By Tom Ozimek
Special Counsel Jack Smith has revealed in a recent court filing that the Washington grand jury in the classified documents case against former President Donald Trump has ended, after the judge challenged the special counsel over his use of an out-of-state grand jury.
While Mr. Smith empaneled a grand jury in Miami to indict President Trump in Florida, the special counsel was also using an out-of-state grand jury in Washington, possibly in hopes of adding charges in the case, which accuses the former president of inappropriately keeping national defense secrets at his Mar-a-Lago home.
Earlier in August, Florida-based federal Judge Aileen Cannon reprimanded Mr. Smith for his use of the Washington grand jury and demanded that he justify its use.
In an Aug. 7 order, Judge Cannon directed the DOJ to “address the legal propriety of using an out-of-district grand jury proceeding to continue to investigate and/or to seek post-indictment hearings on matters pertinent to the instant indicted matter in this district.”
She imposed a deadline of Aug. 22 for the government to respond.
Mr. Smith’s Team Responds
The matter of the out-of-state grand jury was addressed by Mr. Smith’s team in a new filing (pdf) on Aug. 22, which indicates that its use has ended.
The DC grand jury “completed its term on August 17, 2023,” wrote David Harbach, one of Mr. Smith’s deputies, in the filing.
At the same time, Mr. Harbach defended the use of the DC grand jury alongside the one in Florida, arguing that a two-pronged approach was appropriate because there was alleged criminal conduct in both places that should be investigated.
“Following the indictment in this case, the Government continued to investigate false statements by two witnesses in the District of Columbia, and the hearing before the Chief Judge in the District of Columbia appropriately stemmed from that investigation,” Mr. Harbach wrote.
Mr. Harbach wrote in the filing that an employee of President Trump changed his testimony after getting a new lawyer and has admitted that he lied to the DC grand jury.
The employee had told a grand jury in March that he did not recall or did not have any conversations about security footage at President Trump’s resort in Florida, Mar-a-Lago, according to prosecutors.
“Immediately after receiving new counsel, Trump Employee 4 retracted his prior false testimony and provided information that implicated Nauta, De Oliveira, and Trump in efforts to delete security camera footage, as set forth in the superseding indictment,” per the filing.
Carlos De Oliveira, the 56-year-old property manager at Mr. Trump’s Florida estate, was added as a third defendant in the case, alongside the former president and his personal valet, Walt Nauta.
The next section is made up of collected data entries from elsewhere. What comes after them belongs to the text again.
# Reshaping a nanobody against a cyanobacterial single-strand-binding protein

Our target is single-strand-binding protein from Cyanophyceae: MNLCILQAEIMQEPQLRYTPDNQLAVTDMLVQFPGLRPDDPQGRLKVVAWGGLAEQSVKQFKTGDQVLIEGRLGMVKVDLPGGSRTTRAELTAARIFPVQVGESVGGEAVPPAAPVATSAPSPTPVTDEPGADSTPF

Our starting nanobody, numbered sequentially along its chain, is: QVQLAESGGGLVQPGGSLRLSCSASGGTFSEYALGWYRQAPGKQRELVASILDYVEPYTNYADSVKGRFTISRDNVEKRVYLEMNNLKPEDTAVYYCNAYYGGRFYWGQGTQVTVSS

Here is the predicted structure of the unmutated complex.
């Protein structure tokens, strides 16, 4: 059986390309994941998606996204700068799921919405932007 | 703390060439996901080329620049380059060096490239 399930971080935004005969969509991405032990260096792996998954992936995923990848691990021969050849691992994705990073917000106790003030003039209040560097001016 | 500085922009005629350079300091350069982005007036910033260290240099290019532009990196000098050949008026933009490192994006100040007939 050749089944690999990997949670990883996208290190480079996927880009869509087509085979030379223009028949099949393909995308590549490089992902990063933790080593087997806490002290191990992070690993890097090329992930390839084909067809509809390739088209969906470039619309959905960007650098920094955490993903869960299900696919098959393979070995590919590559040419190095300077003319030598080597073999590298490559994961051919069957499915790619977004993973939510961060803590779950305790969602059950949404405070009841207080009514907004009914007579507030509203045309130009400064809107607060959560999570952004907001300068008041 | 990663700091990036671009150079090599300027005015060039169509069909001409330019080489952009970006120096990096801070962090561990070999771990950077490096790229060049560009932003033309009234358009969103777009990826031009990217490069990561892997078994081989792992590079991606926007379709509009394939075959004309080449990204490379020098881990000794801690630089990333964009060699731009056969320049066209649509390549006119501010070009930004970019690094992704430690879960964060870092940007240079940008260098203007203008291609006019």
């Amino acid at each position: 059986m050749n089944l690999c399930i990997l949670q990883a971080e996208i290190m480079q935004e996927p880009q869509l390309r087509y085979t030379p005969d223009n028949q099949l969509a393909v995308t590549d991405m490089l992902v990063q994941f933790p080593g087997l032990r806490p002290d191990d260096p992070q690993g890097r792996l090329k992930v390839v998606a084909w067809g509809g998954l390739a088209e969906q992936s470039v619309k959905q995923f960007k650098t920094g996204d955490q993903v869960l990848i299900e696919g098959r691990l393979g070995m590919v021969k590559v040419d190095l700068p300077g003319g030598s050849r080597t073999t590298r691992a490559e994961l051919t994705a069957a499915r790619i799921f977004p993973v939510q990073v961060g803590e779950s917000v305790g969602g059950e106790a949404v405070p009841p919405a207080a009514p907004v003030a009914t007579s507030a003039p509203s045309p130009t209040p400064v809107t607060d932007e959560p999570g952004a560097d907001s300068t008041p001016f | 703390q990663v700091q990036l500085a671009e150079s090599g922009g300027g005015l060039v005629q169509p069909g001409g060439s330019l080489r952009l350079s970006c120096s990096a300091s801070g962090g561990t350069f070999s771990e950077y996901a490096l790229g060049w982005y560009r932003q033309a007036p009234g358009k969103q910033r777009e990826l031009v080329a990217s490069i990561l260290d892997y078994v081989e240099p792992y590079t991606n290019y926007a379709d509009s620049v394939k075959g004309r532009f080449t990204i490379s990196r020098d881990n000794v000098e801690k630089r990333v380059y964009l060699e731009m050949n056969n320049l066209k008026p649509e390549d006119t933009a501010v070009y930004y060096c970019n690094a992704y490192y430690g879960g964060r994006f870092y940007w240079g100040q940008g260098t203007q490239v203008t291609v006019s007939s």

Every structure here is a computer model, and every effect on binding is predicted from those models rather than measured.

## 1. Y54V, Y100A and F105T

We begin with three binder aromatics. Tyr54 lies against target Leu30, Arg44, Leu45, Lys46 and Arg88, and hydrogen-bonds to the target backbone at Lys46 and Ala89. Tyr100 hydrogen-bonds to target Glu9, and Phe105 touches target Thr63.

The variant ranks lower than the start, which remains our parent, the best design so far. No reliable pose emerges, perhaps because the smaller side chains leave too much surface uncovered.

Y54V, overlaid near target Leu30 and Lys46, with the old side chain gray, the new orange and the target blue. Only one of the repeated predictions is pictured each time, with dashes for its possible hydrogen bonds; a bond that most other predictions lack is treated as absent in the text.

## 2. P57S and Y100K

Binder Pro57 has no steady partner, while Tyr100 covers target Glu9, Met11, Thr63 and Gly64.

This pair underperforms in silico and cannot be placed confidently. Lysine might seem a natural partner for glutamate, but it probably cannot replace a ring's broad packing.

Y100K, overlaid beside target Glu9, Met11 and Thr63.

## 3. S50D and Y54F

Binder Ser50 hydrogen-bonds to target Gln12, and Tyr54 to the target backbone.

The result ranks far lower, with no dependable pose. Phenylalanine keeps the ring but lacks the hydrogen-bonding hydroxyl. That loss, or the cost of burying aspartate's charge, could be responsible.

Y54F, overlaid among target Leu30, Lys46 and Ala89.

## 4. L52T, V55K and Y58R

Mr. Smith’s team accused President Trump in a “superseding indictment” (pdf) filed in the case on July 27 of conspiring with his staff to delete some security footage so that the grand jury in the case would not see all the evidence. The former president has denied the charges.
President Trump now faces a total of 40 federal charges related to the documents that he possessed at his home at the Mar-a-Lago Club in Palm Beach.
‘Appropriate’ Use of DC Grand Jury?
Mr. Harbach said in the filing that Trump Employee 4 was told by prosecutors that he had become a target of an investigation into whether he lied to the DC grand jury before changing his testimony.
The filing also defends the use of the DC grand jury, saying that it was not used “for the primary purpose of strengthening its case” against the former president and his co-defendants, as some have alleged.
“Not only was it appropriate to use the grand jury to investigate false statements by Trump Employee 4 and De Oliveira, it was appropriate to use the grand jury in the District of Columbia, where the statements were made and where venue for any false-statement charges would be proper,” Mr. Harbach wrote.
A legal expert told The Epoch Times in an earlier interview that it’s unusual to use a grand jury in one jurisdiction to indict a defendant out of state.
Curt Levey, an attorney who is president of the Committee for Justice, a conservative legal advocacy nonprofit, said that he wasn’t aware of any federal statute that forbids the practice.
“Typically, the grand jury is in the same federal district where the case is going to be tried,” Mr. Levey said in an interview. “Certainly, the Constitution doesn’t require it.”
Even if the Justice Department has an internal policy precluding the practice, it isn’t clear that the department would follow it, he added.
“There’s also a DOJ policy that says ‘try not to indict people at a time when it will interfere in an election,’ and they didn’t seem to really follow that one,” Mr. Levey said.
Some experts have said that Mr. Smith’s use of a grand jury in the nation’s capital, where the available pool of jurors in the Democrat stronghold is considered largely hostile to the former Republican president, could present thorny problems when the matter is tried.
Matthew Vadum and Zachary Stieber contributed to this report.